10 augustus, 2009

Meer naar aanleiding van soefi-anarchisme

Een tekst naar aanleiding van een boek dat iemand mij aanraadt in verband met soefi-anarchisme - een recensie uit het verdwijnputje van het internet gehaald:
ent cinquante ans après son apparition, on mesure mal la radicalité et l’ampleur d’un projet anarchiste doublement dénié dans ce qu’il peut. Du côté des dominants, par une historiographie officielle malveillante et obtuse, soucieuse, dans sa vague inquiétude, de le réduire à un folklore marginal, immature et criminel. Mais du côté des dominés également, par le triomphe passé d’un projet communiste et marxiste suffisamment lié au pouvoir des « partis » et des États (dans l’ex URSS et ailleurs) pour attirer à lui quelque temps la foule empressée des intellectuels, des apparatchiks et autres gestionnaires amoureux du pouvoir ; avant que de vieilles et nouvelles divinités - le libéralisme, la sociologie, la religion, la presse, la politique, l’expertise pontifiante et lucrative - ne leur offrent les servitudes auxquelles ils aspirent.

Placés sur le terrain de la philosophie et de l’histoire, les Trois essais de philosophie anarchiste veulent contribuer à cette réévaluation contemporaine d’un projet longtemps méprisé. Par son objet et les domaines qu’il explore (la tradition arabo-persane, la pensée d’Hannah Arendt, les révolutions européennes du XIXe siècle…), ce livre n’est pas d’une lecture facile. Mais ceux et celles qui refusent l’ordre du monde et qui agissent pour une vie radicalement différente, - quels que soient les raisons, les domaines et les méthodes de leur action -, auraient tort cependant de se détourner de ce type de textes. Toutes les luttes émancipatrices, aussi différentes et singulières qu’elles puissent être, ont besoin les unes des autres pour promouvoir ce dont chacune est porteuse, sans hiérarchie ni prééminence de l’une ou de l’autre, sur le terrain de la dispute et de la réflexion philosophiques et théoriques comme sur celui de la révolte immédiate la plus instantanée, là où chaque lutte a la possibilité de se reconnaître aussitôt dans les autres, alors même qu’elle en diffère davantage. L’action révolutionnaire, parce qu’elle embrasse la totalité de ce qui est, ne craint pas d’impliquer dans son mouvement tous les domaines de la vie, - l’amour, le travail, l’art, les mathématiques, l’histoire, la philosophie, mais aussi la réflexion la plus érudite et apparemment la plus arbitraire. Sauf à laisser aux charlatans et autres Lénines post-modernes, le soin de les enchaîner de nouveau à leurs simplifications abusives, de les soumettre à une représentation théorique d’autant plus despotique qu’elle est simpliste.

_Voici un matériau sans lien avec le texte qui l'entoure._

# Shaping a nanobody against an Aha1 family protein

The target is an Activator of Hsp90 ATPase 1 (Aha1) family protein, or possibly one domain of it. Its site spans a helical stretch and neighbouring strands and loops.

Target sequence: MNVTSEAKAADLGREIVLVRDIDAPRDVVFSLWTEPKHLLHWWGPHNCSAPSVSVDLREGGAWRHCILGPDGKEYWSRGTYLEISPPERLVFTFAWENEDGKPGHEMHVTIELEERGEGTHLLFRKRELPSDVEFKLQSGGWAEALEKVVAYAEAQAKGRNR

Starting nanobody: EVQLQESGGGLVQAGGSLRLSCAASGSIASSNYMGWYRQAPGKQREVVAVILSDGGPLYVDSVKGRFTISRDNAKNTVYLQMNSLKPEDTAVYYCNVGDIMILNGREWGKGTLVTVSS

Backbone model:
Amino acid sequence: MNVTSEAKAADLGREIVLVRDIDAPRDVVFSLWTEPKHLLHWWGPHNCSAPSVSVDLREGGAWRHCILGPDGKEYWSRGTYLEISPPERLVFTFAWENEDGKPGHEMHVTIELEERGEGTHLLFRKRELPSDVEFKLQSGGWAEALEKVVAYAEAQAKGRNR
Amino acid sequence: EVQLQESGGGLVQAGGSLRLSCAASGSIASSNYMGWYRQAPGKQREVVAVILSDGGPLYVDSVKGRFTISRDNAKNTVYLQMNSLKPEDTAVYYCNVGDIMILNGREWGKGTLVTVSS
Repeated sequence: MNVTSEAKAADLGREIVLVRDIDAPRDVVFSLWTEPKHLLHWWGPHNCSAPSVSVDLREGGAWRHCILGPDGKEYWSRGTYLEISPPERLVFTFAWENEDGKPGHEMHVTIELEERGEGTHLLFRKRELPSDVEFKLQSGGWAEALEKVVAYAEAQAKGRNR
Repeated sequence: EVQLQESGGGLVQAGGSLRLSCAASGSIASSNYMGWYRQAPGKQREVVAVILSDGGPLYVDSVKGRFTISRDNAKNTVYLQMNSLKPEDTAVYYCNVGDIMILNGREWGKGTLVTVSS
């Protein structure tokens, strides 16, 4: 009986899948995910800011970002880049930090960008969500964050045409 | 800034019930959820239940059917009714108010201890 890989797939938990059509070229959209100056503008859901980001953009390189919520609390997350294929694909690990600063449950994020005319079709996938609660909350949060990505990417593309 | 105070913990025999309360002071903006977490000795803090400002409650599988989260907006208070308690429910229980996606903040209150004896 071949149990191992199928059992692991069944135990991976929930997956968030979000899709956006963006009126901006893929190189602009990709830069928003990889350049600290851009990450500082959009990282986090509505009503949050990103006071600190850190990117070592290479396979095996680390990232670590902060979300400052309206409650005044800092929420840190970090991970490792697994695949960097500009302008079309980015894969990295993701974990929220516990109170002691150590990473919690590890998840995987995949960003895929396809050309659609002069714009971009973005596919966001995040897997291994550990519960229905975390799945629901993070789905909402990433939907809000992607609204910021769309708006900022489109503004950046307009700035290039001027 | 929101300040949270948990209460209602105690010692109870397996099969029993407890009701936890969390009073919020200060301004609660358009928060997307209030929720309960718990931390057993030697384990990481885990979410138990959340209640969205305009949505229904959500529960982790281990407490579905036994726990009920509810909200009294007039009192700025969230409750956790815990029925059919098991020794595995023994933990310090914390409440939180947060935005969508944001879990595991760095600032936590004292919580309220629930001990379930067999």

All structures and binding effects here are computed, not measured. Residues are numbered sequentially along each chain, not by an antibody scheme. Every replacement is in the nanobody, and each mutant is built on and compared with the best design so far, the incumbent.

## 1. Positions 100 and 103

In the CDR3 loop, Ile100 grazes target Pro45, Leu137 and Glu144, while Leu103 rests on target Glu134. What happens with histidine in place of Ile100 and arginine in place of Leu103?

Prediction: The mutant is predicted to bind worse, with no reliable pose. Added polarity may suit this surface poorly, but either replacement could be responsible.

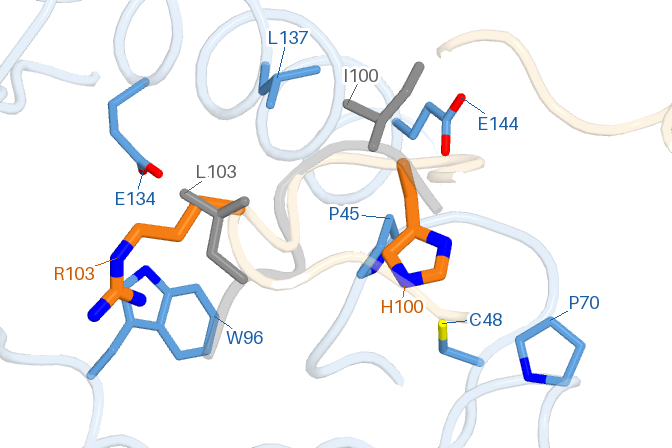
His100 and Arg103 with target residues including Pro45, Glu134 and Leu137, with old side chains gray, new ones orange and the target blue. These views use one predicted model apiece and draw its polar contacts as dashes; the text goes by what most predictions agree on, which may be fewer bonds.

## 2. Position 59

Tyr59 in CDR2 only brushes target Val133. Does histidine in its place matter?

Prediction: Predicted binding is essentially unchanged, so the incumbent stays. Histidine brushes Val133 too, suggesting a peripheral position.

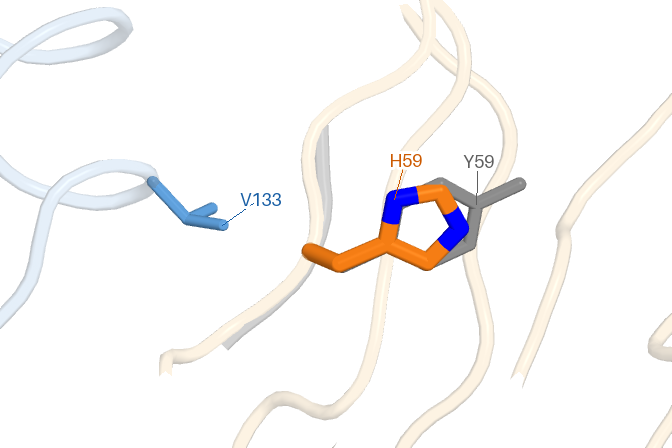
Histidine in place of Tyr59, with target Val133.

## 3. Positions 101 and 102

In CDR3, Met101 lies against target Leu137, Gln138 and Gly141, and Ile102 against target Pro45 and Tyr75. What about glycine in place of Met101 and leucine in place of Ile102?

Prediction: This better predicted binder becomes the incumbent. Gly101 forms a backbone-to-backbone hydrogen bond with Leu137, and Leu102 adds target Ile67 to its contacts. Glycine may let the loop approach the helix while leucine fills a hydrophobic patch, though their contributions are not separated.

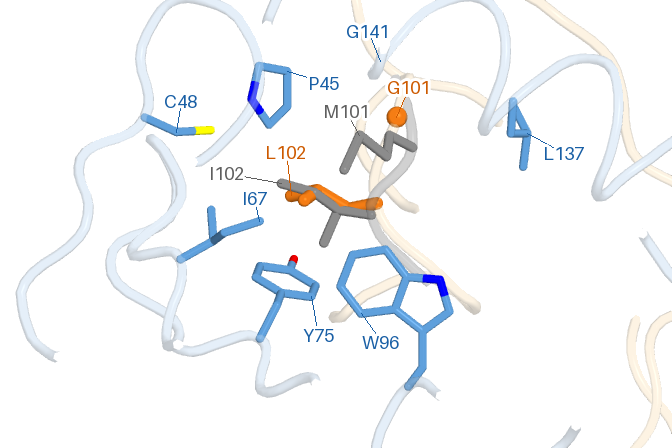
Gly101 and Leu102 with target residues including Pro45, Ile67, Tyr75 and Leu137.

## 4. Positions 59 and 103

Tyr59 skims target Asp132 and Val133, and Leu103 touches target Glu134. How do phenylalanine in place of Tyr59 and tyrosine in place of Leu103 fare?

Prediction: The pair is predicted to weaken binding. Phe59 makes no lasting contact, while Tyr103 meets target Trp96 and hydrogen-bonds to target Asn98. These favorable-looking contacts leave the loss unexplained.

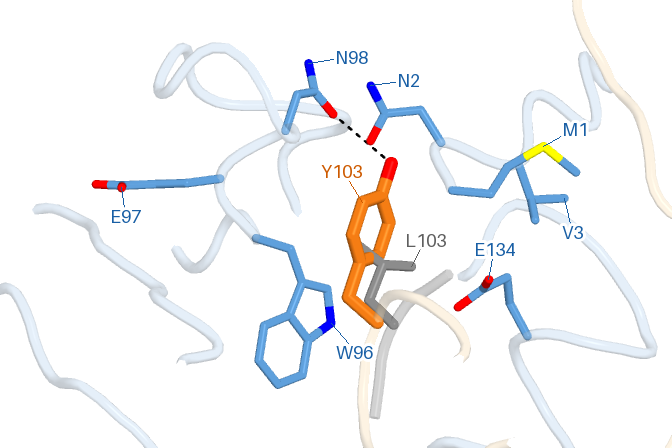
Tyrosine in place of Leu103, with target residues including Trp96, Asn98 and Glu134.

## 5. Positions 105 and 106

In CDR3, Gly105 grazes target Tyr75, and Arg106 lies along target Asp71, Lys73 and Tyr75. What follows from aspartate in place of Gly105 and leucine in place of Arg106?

Face aux mises en ordre du temps et de la signification de toute chose, prétendant dire et contrôler la totalité de ce qui est, face à la fluidité apparente de la marchandise, l’harmonie des mises en formes sociales, des spectacles et des défilés, les raisonnements sans faille du marché et du discours public, les Trois essais de philosophie anarchiste montrent au contraire comment l’ordre social, dans son soucis totalitaire et minutieux de tout contrôler, de tout soumettre à la logique et à la dictature du profit, du pouvoir et de leurs exigences, peine, aujourd’hui comme hier, à ordonner l’infinité des possibles dont le réel est porteur, à refouler et à contenir ce qu’il n’ordonne pas, à échapper aux mille défaillances qui, dans le plus petit détail de ses mises en formes chaotiques, le traversent et l’arrêtent de brèches innombrables, le menacent sans cesse d’une infinité d’autres possibles. Face aux sirènes non moins totalitaires de projet prétendument émancipateurs, fondés sur une marche impérieuse de l’histoire, - ce « grand cortège triomphal qui passe au dessus de ceux qui jonchent le sol » dont parle Walter Benjamin, les Trois essais de philosophie anarchiste contribuent à affirmer la discontinuité, la multiplicité, la subjectivité et l’imprévisibilité absolues du devenir des êtres, là où chaque entité, - vous, moi, nous et les autres, humains et non humains -, peuvent affirmer leur singularité et leur autonomie absolues, et créer ainsi les conditions d’une véritable émancipation.

altercol

D. Colson, Trois essais de philosophie anarchiste, Islam, Histoire, Monadologie, éditions Léo Scheer, 2004.